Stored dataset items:
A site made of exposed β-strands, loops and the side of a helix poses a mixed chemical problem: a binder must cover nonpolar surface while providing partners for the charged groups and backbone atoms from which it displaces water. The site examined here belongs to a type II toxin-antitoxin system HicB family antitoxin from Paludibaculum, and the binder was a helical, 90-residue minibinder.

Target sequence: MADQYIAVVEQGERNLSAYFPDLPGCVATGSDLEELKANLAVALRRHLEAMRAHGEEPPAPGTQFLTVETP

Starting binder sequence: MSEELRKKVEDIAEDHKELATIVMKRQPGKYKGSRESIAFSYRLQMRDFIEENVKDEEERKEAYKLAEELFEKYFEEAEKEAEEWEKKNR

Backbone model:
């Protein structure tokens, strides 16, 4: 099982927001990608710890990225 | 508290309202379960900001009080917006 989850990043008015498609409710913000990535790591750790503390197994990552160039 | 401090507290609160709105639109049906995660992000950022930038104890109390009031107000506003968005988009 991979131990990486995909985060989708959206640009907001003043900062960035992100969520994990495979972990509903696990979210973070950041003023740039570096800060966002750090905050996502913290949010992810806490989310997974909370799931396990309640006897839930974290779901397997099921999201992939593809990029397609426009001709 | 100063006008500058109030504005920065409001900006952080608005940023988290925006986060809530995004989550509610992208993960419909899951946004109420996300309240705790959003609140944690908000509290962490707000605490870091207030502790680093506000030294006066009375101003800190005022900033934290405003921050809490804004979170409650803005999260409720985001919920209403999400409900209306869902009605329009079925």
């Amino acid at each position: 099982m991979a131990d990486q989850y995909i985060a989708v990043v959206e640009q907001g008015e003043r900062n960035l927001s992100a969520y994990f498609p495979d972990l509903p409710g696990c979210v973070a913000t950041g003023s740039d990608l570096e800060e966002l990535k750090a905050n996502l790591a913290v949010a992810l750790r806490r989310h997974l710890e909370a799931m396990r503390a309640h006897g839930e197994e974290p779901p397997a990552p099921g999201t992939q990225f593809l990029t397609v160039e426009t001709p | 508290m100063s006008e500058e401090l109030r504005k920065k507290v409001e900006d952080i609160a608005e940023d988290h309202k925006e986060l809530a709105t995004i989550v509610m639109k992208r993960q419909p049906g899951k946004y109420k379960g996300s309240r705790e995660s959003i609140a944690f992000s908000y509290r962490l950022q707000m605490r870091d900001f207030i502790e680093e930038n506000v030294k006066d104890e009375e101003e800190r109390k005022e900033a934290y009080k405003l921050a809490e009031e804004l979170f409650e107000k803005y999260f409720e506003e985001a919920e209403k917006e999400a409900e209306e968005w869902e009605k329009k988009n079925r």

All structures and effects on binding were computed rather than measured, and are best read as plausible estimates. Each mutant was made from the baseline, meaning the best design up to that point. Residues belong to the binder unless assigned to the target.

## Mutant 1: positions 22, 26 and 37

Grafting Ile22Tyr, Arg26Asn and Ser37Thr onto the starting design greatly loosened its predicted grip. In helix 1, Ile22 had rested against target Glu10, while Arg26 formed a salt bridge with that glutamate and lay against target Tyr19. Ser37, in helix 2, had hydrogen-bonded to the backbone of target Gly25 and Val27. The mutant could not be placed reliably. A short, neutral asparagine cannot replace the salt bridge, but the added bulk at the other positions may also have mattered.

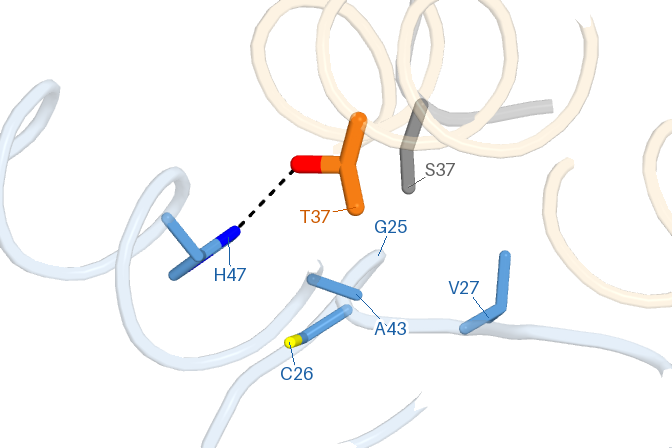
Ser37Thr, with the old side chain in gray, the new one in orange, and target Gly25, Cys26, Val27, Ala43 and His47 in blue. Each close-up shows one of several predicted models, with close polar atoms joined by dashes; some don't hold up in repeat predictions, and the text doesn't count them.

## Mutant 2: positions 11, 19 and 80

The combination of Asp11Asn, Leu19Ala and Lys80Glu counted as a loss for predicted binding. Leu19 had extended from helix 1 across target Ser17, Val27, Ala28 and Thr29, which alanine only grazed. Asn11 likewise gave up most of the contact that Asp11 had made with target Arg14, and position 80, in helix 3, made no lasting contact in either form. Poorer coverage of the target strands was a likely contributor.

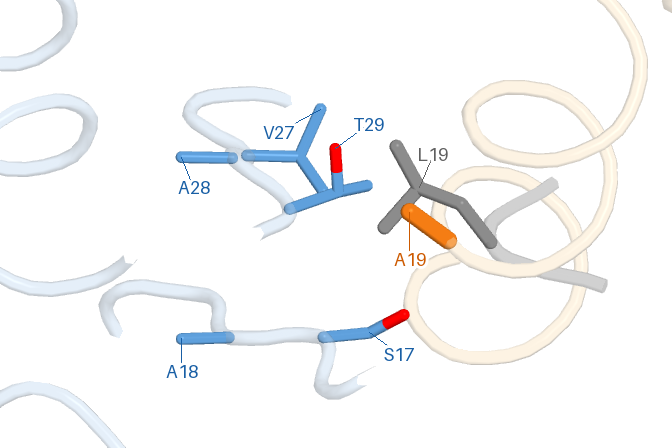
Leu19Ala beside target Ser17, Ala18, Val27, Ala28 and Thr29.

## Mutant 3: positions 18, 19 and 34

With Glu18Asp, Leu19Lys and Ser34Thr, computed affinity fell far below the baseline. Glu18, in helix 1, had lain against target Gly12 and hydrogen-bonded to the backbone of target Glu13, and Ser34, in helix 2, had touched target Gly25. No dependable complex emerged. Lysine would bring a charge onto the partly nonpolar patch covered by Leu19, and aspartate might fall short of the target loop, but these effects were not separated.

TASK DESCRIPTION:
Every line above that holds the word "predicted" should be copied out.

YOUR SOLUTION:
Grafting Ile22Tyr, Arg26Asn and Ser37Thr onto the starting design greatly loosened its predicted grip. In helix 1, Ile22 had rested against target Glu10, while Arg26 formed a salt bridge with that glutamate and lay against target Tyr19. Ser37, in helix 2, had hydrogen-bonded to the backbone of target Gly25 and Val27. The mutant could not be placed reliably. A short, neutral asparagine cannot replace the salt bridge, but the added bulk at the other positions may also have mattered.
Ser37Thr, with the old side chain in gray, the new one in orange, and target Gly25, Cys26, Val27, Ala43 and His47 in blue. Each close-up shows one of several predicted models, with close polar atoms joined by dashes; some don't hold up in repeat predictions, and the text doesn't count them.
The combination of Asp11Asn, Leu19Ala and Lys80Glu counted as a loss for predicted binding. Leu19 had extended from helix 1 across target Ser17, Val27, Ala28 and Thr29, which alanine only grazed. Asn11 likewise gave up most of the contact that Asp11 had made with target Arg14, and position 80, in helix 3, made no lasting contact in either form. Poorer coverage of the target strands was a likely contributor.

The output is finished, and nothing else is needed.